As things develop, it quickly becomes evident that this is not another one of Grant’s rather blithe movements within his own lines. No. The Confederates in their entrenchments report a large force --- 17,000 men in all --- moving along the Quaker Road. Among the forces is the Union Fifth Corps, and within hours it is followed by the Union Second Corps. 



The Confederates do exactly what Grant is hoping for. They move into a position to block Union access to the Boydton Plank Road. Fighting erupts on the grounds of the Lewis family’s farm. The fighting waxes hot, and Brigadier General Joshua L. Chamberlain U.S.A., the hero of Little Round Top at Gettysburg is shot from his horse and wounded. He also loses his hat with its “U.S.” insignia. When a number of Confederate soldiers demand his surrender, the mud-spattered quick-thinking Chamberlain, who is wearing an old blue greatcoat faded to gray, orders them to join him in his attack on the Union lines. Thinking they have shot at one of their own officers, the embarrassed Confederates rally behind him, and follow Chamberlain, who leads them --- right into captivity.



The battle rolls back and forth across the area of the Lewis Farm. Finally, a large body of Union reserves takes the field. Badly outnumbered, the Confederates retreat back to their own lines. Both sides lose about 400 men each. 

The battle ends in a draw, but the Confederates are left in a weakened position. With Rebel forces distracted by the fighting Philip Sheridan is able to seize the town of Dinwiddie Court House. The Union seizes the crossroads of the Boydton Plank Road and the Quaker Road. In order to defend, Lee is forced to further extend his lines. 

Grant is quietly satisfied. Although the Confederates are back in their trenches, the sounds of shovels sucking at gooey mud indicates that they are enlarging their entrenchments and extending their lines. 
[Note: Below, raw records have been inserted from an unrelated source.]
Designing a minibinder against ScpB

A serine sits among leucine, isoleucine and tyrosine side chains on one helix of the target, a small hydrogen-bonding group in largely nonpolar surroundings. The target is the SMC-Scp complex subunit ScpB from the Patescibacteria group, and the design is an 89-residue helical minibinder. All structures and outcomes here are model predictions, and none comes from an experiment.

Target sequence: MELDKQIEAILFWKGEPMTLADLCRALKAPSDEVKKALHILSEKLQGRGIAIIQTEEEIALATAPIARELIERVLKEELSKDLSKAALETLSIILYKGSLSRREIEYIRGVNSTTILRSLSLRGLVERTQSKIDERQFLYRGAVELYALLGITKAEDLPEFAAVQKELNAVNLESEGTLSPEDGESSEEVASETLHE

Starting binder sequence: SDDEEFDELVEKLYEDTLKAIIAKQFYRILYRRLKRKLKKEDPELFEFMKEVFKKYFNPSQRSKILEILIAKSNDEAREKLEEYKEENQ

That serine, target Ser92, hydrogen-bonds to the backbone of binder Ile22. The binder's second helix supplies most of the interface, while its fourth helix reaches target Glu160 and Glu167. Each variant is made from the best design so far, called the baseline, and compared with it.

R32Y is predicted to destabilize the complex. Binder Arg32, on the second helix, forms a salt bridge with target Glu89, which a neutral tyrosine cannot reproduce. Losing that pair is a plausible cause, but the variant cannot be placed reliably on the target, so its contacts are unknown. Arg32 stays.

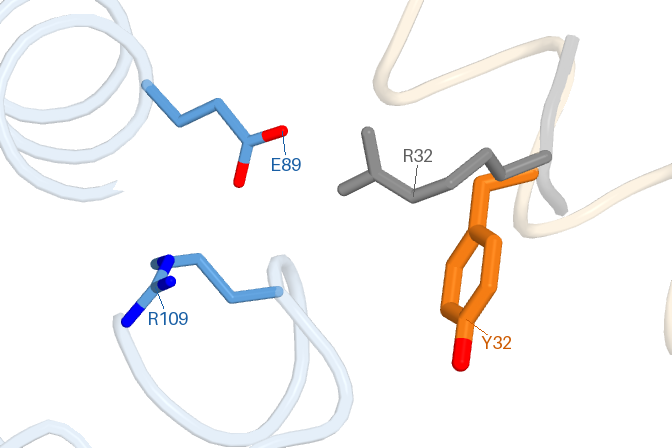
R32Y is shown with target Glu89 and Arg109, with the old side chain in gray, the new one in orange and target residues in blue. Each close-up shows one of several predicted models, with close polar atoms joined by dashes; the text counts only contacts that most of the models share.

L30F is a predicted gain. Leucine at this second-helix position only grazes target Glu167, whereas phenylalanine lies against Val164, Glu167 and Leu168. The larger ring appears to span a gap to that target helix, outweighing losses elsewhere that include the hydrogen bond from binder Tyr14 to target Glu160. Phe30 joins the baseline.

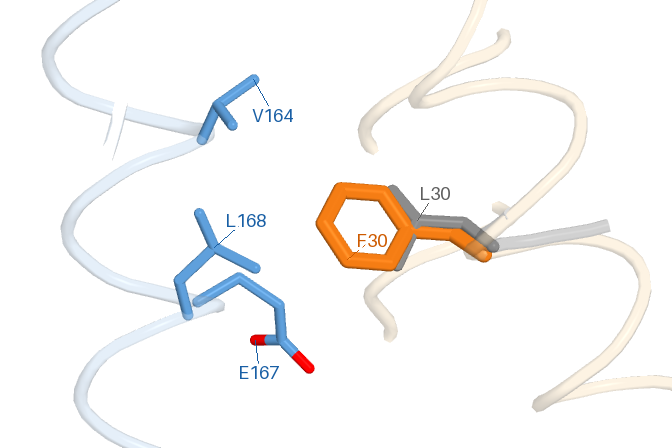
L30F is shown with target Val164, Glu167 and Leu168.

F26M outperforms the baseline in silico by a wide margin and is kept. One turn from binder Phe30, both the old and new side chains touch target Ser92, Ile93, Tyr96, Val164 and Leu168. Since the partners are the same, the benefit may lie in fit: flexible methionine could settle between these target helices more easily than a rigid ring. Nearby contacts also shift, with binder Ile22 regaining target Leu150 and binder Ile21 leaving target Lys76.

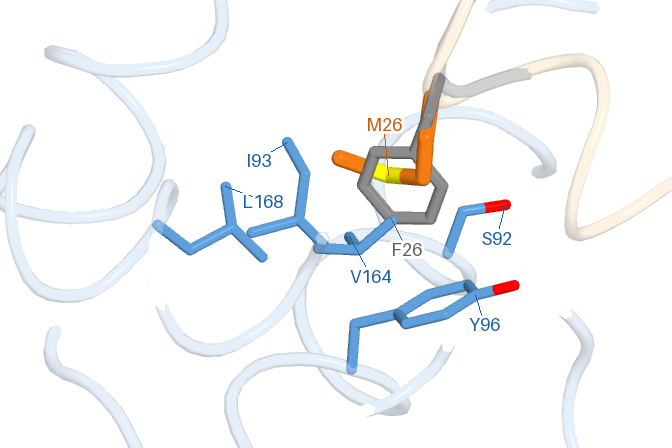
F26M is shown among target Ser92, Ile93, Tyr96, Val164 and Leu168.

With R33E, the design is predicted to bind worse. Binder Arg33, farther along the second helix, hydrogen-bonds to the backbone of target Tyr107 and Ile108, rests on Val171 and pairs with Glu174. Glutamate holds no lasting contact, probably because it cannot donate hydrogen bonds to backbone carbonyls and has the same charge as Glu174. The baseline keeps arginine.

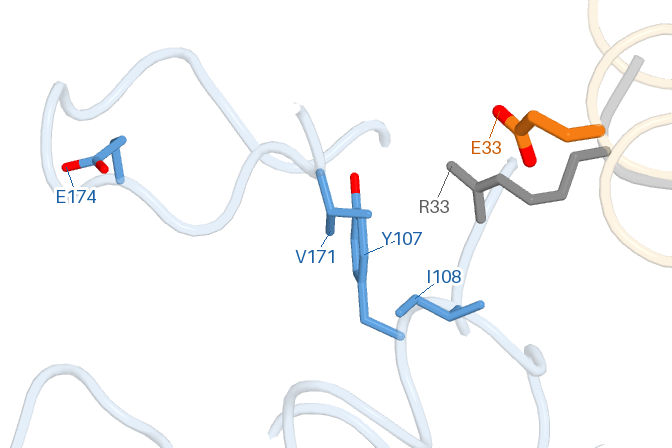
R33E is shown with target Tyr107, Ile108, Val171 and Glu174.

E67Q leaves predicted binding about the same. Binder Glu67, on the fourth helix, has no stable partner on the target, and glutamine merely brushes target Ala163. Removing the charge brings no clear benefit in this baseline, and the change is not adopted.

Lee is sour and angry after the Battle of Lewis’ Farm. Upset at the ease with which the Union has battered his lines, he spends the day shuffling and repositioning units like a Three Card Monty dealer. Although he finally gets his men into a satisfactory defensive position, the men are tired and bedraggled from all their moving about in the mud and rain. The weather, which has been poor for days, is absolutely filthy as darkness falls. There is a downpour that lasts the night and continues on into the next day.